School gearing down
Photo by James Mitchell
Chormann Elementary School Principal Andrea Schiappacasse (center) examines a science project from student Riley Angileri while students Avery Veenstra (left) and Alyssa Lipinski look on. Schiappacasse was at last week’s school board meeting that confirmed that this will be the final year for the school.
By JAMES MITCHELL
Sunday Times Newspapers
SOUTHGATE — The decision was difficult, but easy to make given the situation.
“It was evident that we’d be one of them,” Chormann Elementary Principal Andrea Schiappacasse said of the official announcement that the school would close. “But it wasn’t an easy thing to do.”
Schiappacasse was an active participant in the decision, and sat on the reconfiguration committee formed last year when the district realized the pending $3 million-plus deficit could no longer be balanced by cutting services. Last year the district eliminated general education busing, privatized janitorial service, closed the pool at Anderson High School in an attempt to avoid mass layoffs or closing facilities.
Not long after Superintendent William Grusecki took over in June the expected $750,000 shortfall was revealed as four times that amount, and trimming alone wouldn’t resolve it.
Since then several information sessions have been held to inform parents, teachers and administrators of the proposed plan that was approved Tuesday. Under the restructuring, the district will close Gerisch Middle School and Chormann and North Pointe elementary schools at the end of this academic year.

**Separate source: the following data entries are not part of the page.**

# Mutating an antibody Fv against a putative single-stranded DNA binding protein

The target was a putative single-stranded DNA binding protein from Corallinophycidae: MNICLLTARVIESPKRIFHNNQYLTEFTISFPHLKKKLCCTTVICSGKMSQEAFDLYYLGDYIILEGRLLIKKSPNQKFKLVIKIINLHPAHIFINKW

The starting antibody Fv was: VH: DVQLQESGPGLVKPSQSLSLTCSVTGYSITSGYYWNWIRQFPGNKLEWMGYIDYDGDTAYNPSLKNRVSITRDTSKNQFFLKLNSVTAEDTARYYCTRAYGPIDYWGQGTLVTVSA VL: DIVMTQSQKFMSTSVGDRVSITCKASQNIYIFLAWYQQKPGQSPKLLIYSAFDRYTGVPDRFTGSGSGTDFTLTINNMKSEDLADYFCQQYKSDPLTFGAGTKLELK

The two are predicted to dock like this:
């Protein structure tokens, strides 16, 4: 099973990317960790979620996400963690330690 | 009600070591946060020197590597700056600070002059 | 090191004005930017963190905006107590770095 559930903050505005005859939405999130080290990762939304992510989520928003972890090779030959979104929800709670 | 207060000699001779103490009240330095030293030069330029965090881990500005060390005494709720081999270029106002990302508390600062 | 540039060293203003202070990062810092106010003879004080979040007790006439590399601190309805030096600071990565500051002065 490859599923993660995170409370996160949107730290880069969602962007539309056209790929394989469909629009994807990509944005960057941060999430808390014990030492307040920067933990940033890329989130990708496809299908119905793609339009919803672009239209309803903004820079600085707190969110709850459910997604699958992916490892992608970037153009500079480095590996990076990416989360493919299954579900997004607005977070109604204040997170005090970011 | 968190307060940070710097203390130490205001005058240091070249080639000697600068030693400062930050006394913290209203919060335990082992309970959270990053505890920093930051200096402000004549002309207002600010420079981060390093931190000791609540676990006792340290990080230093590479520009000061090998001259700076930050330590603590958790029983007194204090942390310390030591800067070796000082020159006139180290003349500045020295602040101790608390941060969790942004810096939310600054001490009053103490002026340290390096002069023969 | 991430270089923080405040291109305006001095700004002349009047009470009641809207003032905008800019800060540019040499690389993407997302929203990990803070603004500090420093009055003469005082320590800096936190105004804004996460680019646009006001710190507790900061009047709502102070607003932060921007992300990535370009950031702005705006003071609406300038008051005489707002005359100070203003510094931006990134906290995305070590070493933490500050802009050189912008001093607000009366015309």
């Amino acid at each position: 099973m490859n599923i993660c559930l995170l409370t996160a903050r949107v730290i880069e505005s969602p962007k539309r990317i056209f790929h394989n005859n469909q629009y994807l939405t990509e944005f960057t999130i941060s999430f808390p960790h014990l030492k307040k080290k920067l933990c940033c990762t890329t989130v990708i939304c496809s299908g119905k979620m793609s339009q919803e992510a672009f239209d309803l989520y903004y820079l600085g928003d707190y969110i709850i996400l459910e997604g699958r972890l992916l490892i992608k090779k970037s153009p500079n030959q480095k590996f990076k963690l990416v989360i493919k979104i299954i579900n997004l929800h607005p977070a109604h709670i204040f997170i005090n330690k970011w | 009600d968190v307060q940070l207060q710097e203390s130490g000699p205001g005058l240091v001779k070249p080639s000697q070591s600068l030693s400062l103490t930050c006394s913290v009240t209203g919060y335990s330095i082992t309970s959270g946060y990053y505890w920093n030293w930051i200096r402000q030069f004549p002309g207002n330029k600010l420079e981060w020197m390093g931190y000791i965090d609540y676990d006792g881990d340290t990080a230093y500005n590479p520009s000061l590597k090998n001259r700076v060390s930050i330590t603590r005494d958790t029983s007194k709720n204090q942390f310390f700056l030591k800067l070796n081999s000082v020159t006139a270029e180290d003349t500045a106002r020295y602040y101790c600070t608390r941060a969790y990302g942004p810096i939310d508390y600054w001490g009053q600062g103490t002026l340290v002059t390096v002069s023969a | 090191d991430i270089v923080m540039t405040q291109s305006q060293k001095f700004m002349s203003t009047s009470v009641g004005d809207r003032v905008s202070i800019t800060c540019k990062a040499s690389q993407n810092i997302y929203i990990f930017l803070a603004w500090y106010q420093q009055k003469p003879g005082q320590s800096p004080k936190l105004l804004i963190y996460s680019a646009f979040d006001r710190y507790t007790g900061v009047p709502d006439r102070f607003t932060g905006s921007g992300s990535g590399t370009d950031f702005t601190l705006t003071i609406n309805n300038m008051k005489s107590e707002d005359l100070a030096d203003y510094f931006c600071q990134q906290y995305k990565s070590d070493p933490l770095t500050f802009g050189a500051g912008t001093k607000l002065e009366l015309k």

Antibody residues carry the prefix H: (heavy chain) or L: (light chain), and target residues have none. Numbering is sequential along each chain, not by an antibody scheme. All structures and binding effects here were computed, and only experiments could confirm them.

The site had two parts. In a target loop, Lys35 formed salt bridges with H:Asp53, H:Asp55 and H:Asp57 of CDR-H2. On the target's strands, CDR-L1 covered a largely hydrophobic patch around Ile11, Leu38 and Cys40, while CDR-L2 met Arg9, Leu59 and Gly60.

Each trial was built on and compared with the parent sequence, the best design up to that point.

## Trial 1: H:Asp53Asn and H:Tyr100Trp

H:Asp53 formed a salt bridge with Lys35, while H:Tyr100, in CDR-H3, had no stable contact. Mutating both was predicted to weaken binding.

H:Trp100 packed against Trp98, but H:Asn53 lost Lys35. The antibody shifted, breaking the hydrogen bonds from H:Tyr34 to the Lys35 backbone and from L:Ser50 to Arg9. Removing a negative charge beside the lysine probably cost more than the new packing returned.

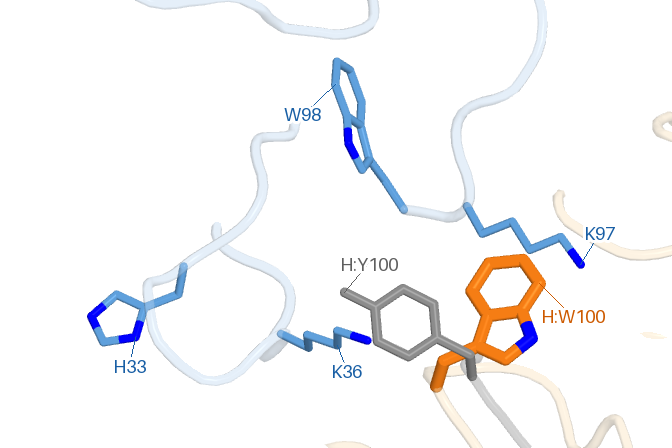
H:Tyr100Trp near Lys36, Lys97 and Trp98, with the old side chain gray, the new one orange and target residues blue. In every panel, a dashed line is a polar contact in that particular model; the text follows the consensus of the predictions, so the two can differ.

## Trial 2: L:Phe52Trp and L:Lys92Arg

All sixth- through eighth-grade students will attend Davidson Middle School, and all ninth- through 12th-grade students will go to Anderson High School. Last week’s confirmation of the school closings included the news of an expected 30 teacher and administrator layoffs.
Chormann, Schiappacasse said, was an easy — if personally difficult — choice. Built in the mid-1950s on former farm land, the building housed at times community education, recreation activities and meeting space before reopening as a Southgate school in 2000.

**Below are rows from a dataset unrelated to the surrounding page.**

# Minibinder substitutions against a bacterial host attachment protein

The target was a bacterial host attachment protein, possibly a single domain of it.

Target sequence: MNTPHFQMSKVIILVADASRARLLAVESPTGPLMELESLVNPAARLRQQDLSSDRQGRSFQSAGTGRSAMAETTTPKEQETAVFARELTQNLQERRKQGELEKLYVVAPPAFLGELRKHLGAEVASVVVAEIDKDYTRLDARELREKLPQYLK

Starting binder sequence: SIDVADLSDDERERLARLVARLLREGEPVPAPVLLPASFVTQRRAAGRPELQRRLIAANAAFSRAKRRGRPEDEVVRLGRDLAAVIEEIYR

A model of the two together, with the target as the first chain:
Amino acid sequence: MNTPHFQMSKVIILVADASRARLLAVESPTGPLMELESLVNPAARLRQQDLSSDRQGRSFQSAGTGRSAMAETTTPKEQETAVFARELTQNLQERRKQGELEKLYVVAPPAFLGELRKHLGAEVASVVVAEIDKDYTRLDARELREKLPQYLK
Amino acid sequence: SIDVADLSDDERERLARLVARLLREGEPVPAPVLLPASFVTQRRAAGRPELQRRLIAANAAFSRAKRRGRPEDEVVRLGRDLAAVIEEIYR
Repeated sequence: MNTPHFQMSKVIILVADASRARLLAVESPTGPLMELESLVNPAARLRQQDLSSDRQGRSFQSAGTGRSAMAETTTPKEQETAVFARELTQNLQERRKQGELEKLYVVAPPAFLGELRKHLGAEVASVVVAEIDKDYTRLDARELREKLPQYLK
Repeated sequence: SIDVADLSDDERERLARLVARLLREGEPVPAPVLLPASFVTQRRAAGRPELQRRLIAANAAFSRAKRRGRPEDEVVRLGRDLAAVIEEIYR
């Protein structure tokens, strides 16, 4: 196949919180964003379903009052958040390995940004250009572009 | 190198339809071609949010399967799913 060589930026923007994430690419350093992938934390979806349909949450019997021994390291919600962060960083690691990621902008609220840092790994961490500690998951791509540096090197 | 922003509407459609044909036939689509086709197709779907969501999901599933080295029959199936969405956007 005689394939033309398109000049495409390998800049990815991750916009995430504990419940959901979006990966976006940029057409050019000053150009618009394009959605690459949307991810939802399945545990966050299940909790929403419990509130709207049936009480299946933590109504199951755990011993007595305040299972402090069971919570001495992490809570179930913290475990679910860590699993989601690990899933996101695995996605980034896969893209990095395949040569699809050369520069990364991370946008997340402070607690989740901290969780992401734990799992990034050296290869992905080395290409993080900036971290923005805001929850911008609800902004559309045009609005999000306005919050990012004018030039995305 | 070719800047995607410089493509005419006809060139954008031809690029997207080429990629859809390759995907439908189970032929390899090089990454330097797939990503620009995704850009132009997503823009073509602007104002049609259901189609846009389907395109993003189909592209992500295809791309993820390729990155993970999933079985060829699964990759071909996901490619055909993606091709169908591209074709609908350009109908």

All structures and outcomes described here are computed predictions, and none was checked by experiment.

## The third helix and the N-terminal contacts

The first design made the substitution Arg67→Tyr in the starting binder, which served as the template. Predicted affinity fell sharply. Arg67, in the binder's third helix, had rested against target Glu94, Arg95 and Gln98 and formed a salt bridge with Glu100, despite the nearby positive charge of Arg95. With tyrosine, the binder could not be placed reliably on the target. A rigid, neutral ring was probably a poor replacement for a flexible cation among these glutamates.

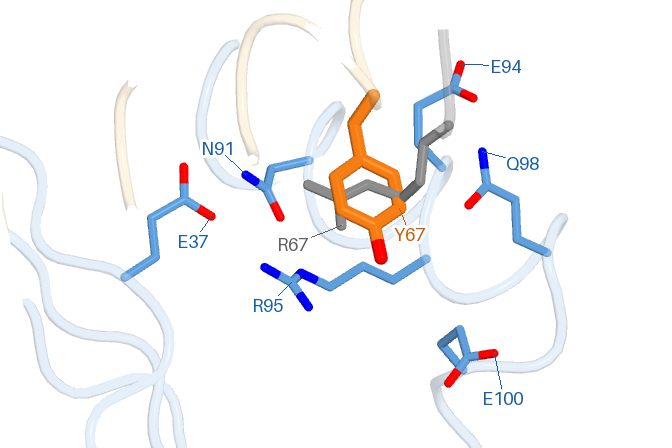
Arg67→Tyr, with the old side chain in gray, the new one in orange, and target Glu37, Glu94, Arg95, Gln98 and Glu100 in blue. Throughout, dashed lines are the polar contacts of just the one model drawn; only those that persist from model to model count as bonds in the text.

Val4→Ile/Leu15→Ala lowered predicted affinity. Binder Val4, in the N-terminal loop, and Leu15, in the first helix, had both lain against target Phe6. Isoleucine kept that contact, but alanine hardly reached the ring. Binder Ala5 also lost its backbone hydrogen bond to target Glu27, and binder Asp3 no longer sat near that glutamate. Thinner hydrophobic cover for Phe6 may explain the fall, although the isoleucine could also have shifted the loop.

At the time only three classrooms were in use, with one added each year to its current level of a dozen active kindergarten-through-fifth grade classes. Chormann was not included in the district’s bond 11 years ago to upgrade facilities, which Schiappacasse said left the building vulnerable.
“Improvements were not made here, we were unable to do the upkeep,” Schiappacasse said. “It would need lots of renovations.”

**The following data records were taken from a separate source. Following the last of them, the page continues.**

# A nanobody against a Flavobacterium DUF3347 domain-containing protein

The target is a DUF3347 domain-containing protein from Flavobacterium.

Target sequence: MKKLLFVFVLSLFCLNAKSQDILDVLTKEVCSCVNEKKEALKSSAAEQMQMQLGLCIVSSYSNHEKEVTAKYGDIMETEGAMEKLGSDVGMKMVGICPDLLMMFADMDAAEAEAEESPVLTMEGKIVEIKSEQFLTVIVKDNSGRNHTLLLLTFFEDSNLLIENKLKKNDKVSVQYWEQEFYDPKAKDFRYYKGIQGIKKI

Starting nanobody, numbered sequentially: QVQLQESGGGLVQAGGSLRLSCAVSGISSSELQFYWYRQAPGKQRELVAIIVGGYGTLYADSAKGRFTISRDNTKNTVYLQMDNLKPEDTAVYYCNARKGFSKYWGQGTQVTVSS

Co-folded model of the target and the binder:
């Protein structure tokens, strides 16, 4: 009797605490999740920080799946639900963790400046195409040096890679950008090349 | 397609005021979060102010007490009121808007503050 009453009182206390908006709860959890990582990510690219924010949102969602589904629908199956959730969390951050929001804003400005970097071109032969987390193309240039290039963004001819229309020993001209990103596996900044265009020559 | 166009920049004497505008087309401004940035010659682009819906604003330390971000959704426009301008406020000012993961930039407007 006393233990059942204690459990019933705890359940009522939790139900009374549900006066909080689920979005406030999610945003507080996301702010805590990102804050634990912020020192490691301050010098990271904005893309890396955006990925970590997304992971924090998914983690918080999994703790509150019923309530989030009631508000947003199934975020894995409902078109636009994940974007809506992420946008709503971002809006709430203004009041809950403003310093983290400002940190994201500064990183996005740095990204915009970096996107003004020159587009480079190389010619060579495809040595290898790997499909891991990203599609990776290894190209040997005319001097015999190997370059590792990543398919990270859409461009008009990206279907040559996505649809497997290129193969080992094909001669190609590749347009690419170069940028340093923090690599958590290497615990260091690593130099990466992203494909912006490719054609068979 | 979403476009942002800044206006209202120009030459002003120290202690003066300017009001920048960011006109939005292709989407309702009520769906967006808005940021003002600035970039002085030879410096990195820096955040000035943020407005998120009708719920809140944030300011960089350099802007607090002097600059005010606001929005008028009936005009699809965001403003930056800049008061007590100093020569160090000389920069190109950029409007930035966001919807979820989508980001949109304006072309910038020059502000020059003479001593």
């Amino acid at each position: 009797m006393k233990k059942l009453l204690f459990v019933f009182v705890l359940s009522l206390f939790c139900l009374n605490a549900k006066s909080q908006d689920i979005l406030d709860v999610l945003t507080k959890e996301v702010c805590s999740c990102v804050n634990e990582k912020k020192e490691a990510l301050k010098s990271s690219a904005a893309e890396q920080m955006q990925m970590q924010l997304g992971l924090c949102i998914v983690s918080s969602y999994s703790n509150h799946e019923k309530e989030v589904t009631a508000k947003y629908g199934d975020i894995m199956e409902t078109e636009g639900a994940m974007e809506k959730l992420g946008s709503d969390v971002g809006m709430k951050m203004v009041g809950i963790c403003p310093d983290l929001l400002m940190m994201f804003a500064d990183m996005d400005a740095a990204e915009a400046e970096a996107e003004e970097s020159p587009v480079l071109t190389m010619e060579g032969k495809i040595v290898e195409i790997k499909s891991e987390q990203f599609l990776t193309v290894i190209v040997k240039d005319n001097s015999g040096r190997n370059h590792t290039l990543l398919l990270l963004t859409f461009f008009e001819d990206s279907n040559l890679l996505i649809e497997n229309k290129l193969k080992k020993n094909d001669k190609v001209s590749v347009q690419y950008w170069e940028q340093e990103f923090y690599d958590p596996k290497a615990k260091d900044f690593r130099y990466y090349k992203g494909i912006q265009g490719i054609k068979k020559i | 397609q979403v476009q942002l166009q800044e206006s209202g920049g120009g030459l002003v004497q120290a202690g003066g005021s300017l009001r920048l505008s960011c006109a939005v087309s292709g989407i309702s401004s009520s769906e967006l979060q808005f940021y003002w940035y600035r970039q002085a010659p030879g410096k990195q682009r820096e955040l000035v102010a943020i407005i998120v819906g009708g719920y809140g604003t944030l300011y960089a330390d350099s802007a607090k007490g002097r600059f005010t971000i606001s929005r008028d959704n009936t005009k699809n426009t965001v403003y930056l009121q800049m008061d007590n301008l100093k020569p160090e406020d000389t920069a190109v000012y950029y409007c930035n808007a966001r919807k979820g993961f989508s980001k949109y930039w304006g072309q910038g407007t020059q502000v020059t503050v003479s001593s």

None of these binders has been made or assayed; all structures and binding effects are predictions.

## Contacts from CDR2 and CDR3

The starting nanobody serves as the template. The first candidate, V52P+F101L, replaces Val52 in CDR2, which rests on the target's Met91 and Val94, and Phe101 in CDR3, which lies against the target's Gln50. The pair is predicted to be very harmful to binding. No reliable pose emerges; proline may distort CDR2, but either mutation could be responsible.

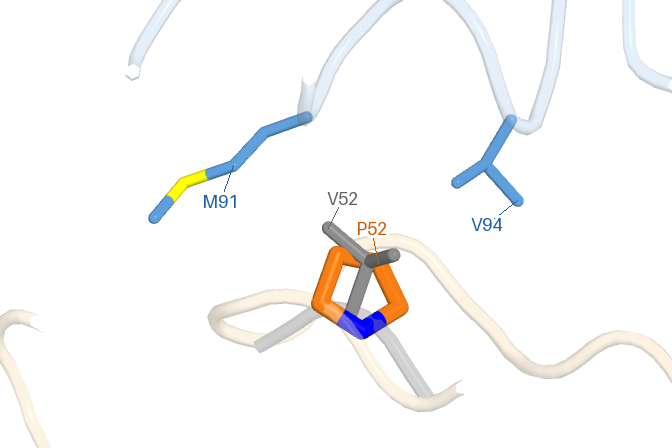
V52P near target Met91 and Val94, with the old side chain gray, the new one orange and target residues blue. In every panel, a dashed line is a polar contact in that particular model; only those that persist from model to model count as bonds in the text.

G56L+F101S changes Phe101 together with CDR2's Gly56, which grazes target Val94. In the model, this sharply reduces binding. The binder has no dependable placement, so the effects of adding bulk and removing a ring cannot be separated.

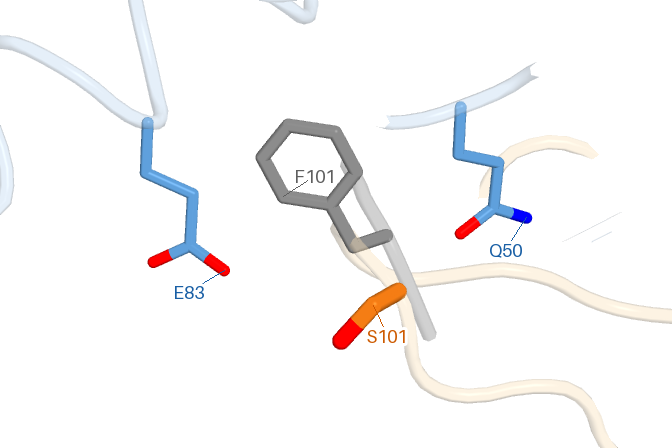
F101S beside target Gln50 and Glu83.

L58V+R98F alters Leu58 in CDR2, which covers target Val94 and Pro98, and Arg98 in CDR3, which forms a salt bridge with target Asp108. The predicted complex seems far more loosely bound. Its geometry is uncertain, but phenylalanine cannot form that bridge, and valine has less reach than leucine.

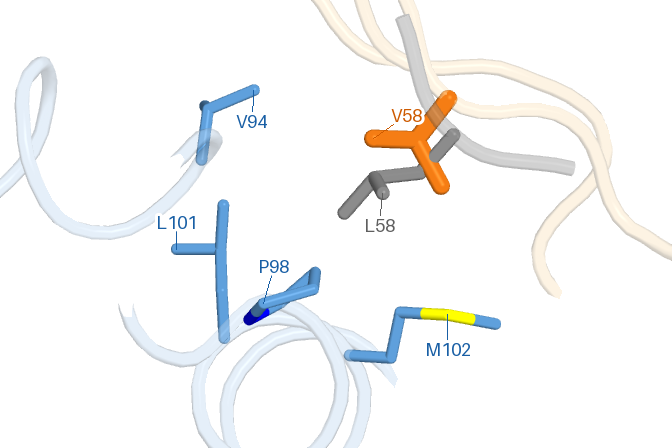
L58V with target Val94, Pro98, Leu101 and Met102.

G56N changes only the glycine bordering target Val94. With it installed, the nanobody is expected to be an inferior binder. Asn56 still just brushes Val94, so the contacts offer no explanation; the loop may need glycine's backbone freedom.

Schiappacasse said that closing the school for practical decisions, in the same tradition as the recognition that a swimming pool was a lower priority than jobs and education, was easier to accept than if the decision had been made for other reasons.
“It wasn’t based on tests scores, or building climate or perception date,” Schiappacasse said. “We know this will hurt, yet we know this is necessary for the good of the district.”
Closing the building will be a sad day, she said, but Instead teachers and staff are are encouraging the students to celebrate their time in the building rather than mourn its loss.
“Every student feels like this is their home,” Schiappacasse said. As the months creep by plans will be made for activities, ceremonies and the end-of-year carnival that Schiappacasse said will be “a big blowout.”
Saying goodbye will be hard for the 300 students at Chormann, a population within the district’s approximately 4,250 students that reflect a steady decline since its peak of more than 5,000. Schiappacasse said the ending will include the best possible scenario for departing students.
“When they walk out of Chormann on that last day,” Schiappacasse said, “they’ll know that they were loved here.”